Supplied information section start
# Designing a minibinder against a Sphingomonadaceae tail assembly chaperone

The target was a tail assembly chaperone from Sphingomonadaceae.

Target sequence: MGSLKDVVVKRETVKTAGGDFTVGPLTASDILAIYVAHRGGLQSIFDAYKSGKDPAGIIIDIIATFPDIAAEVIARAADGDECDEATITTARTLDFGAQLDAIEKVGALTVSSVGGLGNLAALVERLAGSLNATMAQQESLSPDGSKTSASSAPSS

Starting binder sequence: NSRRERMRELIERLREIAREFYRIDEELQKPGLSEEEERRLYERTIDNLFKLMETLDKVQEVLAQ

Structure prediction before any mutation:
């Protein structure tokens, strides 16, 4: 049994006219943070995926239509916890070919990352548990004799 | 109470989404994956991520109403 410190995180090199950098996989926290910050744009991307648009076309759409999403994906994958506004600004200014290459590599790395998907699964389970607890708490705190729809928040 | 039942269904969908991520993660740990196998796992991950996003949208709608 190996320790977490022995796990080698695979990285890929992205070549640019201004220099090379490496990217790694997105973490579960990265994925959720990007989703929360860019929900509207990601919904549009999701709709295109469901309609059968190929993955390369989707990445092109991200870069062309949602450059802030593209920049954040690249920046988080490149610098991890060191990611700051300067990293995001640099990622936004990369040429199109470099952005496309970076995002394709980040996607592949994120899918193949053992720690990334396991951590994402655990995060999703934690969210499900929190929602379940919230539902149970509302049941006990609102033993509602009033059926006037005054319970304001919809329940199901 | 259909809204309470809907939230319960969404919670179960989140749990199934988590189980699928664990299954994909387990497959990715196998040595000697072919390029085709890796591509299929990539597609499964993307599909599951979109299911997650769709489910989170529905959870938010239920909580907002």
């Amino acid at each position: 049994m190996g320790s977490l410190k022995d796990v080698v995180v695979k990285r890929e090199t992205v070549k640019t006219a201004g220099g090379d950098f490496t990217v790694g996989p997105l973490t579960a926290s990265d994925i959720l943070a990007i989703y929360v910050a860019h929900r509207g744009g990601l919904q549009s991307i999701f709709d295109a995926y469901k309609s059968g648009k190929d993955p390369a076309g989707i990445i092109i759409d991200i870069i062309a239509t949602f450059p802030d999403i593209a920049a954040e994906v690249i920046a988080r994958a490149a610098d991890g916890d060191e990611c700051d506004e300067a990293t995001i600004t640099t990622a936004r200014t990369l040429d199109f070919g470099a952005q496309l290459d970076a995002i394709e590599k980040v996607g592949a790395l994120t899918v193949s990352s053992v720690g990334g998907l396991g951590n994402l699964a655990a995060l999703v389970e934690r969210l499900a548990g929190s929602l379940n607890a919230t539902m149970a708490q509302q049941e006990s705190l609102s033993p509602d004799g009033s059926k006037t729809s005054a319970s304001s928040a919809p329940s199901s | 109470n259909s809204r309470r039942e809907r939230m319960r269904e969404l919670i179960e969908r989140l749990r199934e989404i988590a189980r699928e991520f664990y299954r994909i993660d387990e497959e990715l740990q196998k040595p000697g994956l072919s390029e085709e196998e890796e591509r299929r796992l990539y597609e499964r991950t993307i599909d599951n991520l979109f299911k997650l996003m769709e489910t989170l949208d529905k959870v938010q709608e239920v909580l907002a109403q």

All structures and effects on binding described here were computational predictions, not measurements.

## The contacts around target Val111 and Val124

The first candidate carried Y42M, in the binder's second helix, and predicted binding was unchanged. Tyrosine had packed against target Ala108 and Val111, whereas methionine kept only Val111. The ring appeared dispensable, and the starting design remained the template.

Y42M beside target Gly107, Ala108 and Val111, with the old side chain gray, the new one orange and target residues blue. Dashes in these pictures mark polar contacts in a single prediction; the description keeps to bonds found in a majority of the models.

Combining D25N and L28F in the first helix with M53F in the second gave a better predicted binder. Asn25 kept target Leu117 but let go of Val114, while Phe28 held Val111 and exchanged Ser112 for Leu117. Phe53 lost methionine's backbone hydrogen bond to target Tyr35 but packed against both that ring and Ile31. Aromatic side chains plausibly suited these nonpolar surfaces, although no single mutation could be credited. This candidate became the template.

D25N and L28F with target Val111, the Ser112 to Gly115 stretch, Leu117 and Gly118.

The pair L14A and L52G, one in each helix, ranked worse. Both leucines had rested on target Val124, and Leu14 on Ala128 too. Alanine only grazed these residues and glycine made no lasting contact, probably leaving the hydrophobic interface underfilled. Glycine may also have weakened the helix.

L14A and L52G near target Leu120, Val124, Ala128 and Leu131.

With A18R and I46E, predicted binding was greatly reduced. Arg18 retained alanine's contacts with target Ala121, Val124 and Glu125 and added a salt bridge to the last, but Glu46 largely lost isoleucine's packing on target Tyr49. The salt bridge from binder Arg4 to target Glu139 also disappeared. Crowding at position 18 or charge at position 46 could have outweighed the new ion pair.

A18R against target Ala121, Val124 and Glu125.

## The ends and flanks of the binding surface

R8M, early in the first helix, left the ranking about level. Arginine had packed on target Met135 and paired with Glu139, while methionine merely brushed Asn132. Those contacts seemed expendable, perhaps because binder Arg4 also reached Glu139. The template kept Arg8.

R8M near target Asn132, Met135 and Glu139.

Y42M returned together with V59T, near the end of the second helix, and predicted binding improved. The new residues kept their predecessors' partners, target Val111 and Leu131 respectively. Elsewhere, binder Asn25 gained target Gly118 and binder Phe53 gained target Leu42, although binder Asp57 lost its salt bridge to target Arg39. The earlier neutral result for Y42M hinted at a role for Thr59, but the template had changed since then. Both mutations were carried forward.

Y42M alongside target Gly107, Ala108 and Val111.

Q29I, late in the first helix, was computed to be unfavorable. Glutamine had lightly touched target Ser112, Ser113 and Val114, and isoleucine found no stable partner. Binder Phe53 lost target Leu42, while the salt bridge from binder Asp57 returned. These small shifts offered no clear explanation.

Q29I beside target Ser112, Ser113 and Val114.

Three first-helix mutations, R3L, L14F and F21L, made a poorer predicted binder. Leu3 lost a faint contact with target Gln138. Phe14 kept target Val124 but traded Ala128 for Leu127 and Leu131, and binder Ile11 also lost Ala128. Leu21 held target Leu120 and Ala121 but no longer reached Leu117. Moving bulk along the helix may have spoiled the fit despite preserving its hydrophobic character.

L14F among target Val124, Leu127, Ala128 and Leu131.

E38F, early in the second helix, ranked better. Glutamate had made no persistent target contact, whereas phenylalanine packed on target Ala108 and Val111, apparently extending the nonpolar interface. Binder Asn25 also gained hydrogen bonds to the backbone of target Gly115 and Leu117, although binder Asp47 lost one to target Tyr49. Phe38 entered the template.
Supplied information section end
Supplied information section start
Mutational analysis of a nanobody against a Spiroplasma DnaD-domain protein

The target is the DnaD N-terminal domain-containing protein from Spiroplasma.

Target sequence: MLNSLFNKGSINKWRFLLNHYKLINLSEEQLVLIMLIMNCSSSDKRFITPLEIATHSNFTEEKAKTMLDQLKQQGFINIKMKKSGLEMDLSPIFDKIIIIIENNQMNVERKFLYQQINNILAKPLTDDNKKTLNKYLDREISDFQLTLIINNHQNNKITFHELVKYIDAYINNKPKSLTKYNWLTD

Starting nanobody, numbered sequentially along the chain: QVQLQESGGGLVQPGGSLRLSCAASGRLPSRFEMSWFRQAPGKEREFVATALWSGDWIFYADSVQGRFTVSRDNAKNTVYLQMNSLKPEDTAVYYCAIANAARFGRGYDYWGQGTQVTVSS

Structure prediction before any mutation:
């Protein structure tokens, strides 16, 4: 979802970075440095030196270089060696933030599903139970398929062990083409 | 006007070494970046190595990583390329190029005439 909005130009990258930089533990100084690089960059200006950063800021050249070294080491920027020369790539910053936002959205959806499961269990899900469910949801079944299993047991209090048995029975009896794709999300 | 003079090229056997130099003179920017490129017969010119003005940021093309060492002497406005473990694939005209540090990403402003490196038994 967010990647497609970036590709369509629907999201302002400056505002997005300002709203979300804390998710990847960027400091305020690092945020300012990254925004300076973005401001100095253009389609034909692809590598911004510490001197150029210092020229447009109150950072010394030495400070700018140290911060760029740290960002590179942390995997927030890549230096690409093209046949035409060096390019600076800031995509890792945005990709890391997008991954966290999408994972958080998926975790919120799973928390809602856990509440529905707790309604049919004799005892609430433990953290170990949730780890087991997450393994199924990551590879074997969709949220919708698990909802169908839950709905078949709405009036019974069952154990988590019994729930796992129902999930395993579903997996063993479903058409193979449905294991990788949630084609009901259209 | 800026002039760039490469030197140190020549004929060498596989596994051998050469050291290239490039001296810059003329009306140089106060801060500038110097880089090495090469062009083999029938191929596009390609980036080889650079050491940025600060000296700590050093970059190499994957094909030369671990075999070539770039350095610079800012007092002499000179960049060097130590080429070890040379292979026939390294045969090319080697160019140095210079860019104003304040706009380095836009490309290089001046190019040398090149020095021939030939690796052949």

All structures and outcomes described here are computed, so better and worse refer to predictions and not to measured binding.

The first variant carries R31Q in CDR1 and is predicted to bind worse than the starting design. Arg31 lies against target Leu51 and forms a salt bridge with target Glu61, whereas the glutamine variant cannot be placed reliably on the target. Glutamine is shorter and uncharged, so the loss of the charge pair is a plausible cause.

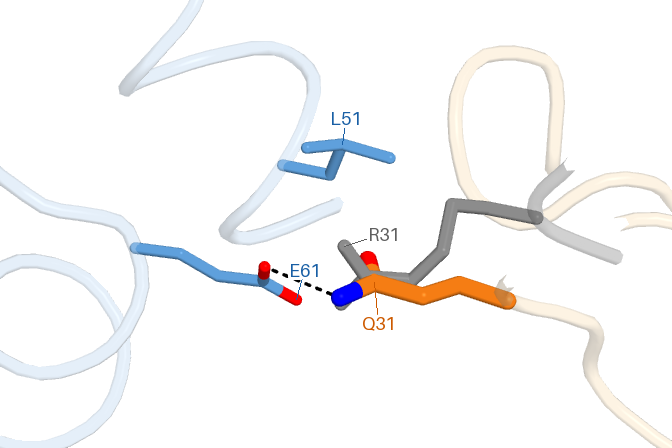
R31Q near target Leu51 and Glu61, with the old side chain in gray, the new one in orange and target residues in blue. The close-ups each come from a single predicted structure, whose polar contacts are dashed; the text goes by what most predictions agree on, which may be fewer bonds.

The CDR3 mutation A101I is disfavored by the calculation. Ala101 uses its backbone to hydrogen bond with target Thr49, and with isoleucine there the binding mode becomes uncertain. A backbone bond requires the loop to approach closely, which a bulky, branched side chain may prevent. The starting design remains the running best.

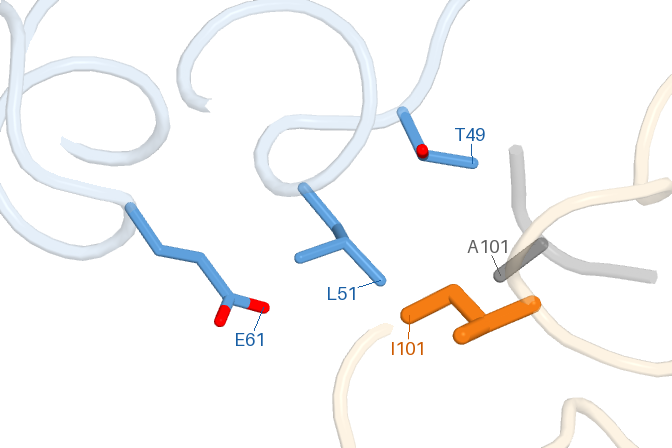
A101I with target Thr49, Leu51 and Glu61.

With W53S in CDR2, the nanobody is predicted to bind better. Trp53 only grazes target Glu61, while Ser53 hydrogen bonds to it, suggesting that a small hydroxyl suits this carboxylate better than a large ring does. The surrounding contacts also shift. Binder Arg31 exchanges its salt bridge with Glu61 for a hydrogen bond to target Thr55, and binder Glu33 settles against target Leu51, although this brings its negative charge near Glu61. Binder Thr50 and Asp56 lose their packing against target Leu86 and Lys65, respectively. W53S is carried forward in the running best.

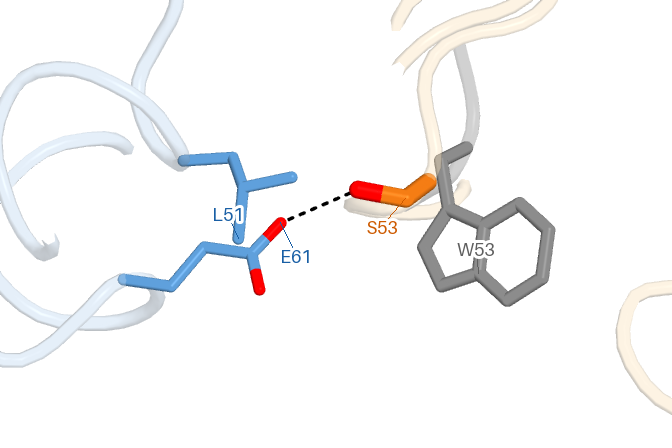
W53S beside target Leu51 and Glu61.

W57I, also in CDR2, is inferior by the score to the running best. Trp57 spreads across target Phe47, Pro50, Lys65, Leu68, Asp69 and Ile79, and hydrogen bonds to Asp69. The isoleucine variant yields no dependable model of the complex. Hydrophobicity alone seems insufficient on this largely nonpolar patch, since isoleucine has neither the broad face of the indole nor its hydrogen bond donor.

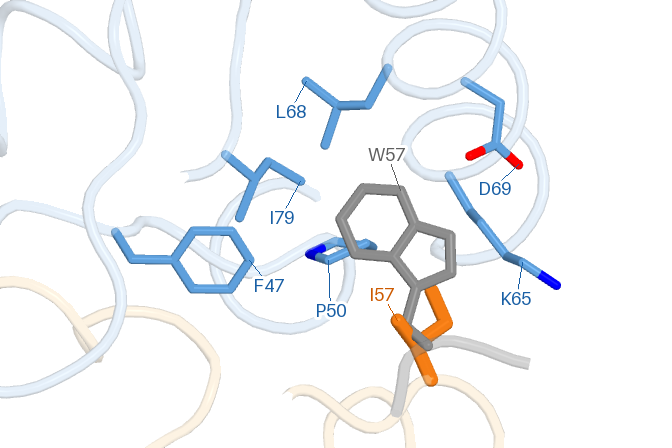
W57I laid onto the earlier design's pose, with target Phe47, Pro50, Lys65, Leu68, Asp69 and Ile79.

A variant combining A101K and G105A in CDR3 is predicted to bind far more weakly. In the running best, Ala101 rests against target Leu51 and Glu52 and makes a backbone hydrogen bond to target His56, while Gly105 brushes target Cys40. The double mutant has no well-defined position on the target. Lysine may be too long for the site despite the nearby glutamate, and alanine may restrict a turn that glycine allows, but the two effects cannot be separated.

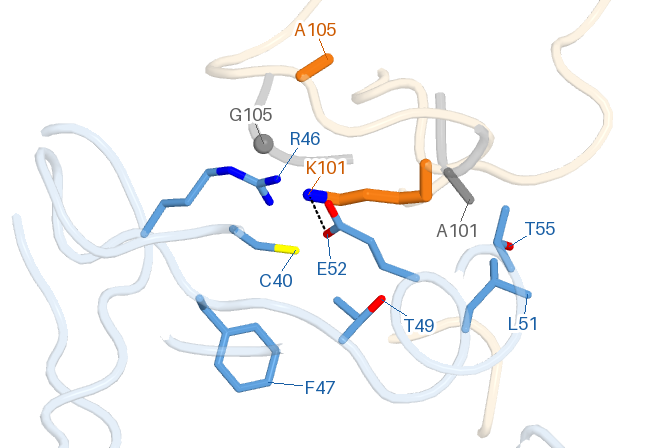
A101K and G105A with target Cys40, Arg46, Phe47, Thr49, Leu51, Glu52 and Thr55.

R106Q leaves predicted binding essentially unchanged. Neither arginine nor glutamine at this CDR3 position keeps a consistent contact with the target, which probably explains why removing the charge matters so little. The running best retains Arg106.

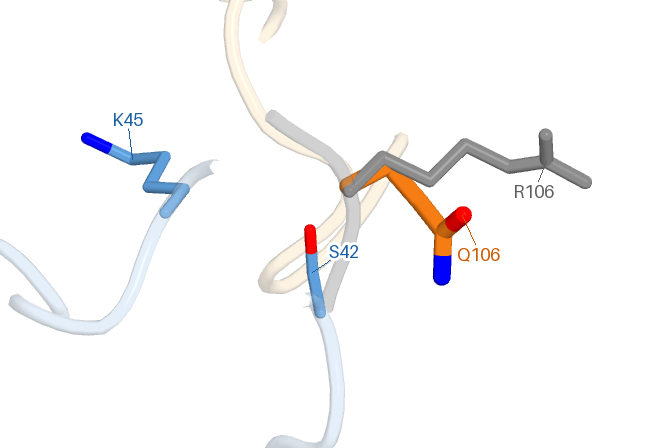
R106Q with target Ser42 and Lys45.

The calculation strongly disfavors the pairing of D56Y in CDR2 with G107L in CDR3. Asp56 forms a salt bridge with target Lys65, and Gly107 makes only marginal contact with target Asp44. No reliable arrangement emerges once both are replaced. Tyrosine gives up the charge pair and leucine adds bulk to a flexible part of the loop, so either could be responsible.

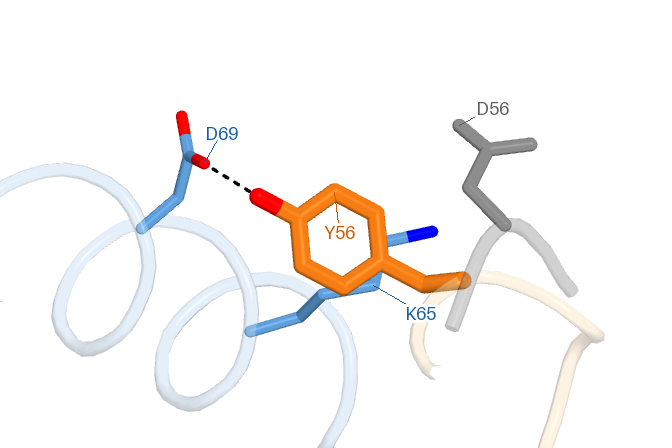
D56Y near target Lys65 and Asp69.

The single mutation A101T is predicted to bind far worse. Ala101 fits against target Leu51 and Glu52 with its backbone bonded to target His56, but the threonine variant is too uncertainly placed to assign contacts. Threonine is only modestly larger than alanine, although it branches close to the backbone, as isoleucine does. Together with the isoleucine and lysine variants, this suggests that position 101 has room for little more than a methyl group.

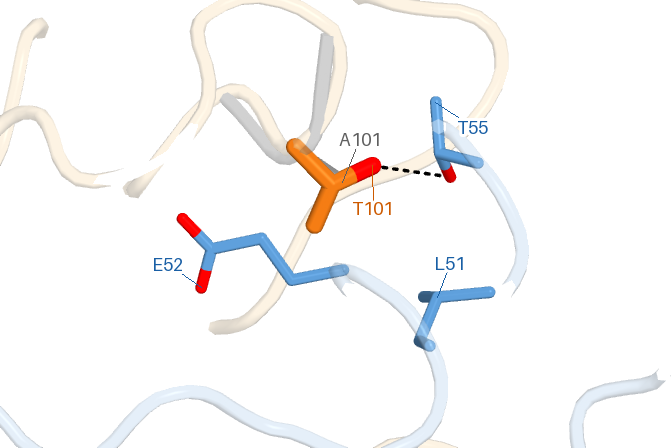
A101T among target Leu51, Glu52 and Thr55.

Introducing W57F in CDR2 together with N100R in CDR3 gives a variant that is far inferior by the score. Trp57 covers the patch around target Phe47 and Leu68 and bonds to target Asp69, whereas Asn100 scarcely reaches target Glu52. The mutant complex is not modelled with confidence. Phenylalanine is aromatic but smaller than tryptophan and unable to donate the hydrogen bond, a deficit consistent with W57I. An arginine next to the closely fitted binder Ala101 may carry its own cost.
Supplied information section end
Supplied information section start
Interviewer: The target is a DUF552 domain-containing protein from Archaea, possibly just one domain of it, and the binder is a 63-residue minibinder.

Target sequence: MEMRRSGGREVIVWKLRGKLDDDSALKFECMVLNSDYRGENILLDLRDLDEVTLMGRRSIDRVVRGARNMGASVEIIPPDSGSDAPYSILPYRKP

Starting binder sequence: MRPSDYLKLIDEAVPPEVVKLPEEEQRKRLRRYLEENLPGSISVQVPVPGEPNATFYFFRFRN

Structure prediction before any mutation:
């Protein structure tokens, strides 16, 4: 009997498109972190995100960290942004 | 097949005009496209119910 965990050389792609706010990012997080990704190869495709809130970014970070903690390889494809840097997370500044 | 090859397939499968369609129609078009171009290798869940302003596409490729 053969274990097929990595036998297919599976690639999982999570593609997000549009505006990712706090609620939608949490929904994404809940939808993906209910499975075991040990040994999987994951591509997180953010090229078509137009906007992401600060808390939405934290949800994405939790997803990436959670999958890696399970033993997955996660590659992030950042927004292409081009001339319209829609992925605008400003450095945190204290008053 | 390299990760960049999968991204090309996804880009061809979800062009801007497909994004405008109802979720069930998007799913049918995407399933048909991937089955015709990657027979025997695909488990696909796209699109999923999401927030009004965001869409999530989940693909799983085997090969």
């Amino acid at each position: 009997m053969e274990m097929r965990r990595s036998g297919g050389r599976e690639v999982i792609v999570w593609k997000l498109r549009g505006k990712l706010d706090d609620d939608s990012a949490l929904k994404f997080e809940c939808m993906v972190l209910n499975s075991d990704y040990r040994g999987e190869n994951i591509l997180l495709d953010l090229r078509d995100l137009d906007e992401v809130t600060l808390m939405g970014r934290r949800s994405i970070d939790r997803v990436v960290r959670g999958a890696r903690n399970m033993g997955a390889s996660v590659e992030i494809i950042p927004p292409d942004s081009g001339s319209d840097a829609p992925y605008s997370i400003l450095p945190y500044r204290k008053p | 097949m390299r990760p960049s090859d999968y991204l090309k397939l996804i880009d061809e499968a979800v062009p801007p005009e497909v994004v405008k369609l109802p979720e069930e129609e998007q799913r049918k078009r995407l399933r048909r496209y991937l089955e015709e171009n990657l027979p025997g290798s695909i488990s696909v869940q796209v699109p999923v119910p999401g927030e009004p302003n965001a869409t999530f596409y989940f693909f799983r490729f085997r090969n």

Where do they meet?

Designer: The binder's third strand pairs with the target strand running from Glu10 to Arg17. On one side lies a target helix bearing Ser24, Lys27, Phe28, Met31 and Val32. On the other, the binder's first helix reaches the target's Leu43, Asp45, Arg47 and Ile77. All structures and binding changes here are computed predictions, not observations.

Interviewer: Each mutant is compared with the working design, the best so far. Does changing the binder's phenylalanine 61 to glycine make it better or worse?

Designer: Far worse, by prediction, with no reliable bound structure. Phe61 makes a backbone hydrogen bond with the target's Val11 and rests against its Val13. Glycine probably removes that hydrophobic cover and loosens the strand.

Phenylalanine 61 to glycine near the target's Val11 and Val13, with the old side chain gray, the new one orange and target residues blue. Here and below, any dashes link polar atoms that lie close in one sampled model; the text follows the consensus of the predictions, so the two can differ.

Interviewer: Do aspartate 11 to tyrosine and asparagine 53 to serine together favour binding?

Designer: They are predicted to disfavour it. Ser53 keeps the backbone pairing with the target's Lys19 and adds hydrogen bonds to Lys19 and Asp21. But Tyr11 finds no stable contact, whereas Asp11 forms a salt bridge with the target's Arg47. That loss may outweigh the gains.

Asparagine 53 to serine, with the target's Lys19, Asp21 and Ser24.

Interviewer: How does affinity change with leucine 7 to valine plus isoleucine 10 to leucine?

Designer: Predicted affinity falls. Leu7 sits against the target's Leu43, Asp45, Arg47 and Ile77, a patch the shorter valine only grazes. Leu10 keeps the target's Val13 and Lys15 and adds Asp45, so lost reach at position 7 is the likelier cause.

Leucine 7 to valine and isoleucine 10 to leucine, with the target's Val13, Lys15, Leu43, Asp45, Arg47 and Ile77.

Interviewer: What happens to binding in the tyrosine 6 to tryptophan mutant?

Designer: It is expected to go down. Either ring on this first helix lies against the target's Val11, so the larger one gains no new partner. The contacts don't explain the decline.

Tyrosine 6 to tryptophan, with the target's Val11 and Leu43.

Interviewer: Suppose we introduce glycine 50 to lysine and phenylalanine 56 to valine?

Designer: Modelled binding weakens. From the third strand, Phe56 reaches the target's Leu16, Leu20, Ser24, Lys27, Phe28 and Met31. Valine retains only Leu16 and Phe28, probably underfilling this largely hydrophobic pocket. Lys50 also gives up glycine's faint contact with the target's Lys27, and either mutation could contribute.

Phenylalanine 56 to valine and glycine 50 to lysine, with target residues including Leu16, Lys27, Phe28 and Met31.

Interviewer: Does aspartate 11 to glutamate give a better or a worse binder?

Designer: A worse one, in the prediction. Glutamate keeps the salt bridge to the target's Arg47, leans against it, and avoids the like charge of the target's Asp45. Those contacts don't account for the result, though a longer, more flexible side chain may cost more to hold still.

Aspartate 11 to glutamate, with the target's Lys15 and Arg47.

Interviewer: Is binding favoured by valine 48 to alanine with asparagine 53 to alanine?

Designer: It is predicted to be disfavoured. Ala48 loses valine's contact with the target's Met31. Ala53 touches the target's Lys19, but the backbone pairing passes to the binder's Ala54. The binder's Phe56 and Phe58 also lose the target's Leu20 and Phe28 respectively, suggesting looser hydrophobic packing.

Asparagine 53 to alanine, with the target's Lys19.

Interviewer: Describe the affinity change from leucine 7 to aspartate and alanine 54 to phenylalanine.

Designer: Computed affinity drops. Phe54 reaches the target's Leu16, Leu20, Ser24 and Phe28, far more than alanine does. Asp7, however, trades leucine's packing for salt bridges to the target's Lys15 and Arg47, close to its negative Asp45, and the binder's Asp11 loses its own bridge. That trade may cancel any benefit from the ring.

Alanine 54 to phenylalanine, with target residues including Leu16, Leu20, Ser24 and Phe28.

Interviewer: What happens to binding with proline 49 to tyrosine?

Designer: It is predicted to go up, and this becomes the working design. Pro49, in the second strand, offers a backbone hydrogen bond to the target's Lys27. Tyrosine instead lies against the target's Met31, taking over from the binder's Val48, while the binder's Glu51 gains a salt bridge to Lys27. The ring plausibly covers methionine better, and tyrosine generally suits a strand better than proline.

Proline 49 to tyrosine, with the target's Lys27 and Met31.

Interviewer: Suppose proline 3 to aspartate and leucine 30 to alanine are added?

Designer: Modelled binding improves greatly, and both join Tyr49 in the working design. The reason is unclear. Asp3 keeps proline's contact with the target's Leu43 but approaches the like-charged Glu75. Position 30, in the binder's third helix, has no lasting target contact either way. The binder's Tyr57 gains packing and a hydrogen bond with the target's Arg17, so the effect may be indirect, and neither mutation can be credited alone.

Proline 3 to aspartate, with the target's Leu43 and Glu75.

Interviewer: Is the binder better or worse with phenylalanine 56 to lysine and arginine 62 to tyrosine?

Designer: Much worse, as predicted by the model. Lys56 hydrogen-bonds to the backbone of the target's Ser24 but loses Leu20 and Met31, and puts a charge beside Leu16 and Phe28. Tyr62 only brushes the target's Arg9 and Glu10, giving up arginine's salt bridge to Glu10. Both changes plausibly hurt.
Supplied information section end
[Activity] Where the line holding "R8M, early in" appears in the listing above, start reproducing exactly, and end with the line holding "Q29I beside target Ser112, Ser113 and Val114.".

[Solution to this task]
R8M, early in the first helix, left the ranking about level. Arginine had packed on target Met135 and paired with Glu139, while methionine merely brushed Asn132. Those contacts seemed expendable, perhaps because binder Arg4 also reached Glu139. The template kept Arg8.

R8M near target Asn132, Met135 and Glu139.

Y42M returned together with V59T, near the end of the second helix, and predicted binding improved. The new residues kept their predecessors' partners, target Val111 and Leu131 respectively. Elsewhere, binder Asn25 gained target Gly118 and binder Phe53 gained target Leu42, although binder Asp57 lost its salt bridge to target Arg39. The earlier neutral result for Y42M hinted at a role for Thr59, but the template had changed since then. Both mutations were carried forward.

Y42M alongside target Gly107, Ala108 and Val111.

Q29I, late in the first helix, was computed to be unfavorable. Glutamine had lightly touched target Ser112, Ser113 and Val114, and isoleucine found no stable partner. Binder Phe53 lost target Leu42, while the salt bridge from binder Asp57 returned. These small shifts offered no clear explanation.

Q29I beside target Ser112, Ser113 and Val114.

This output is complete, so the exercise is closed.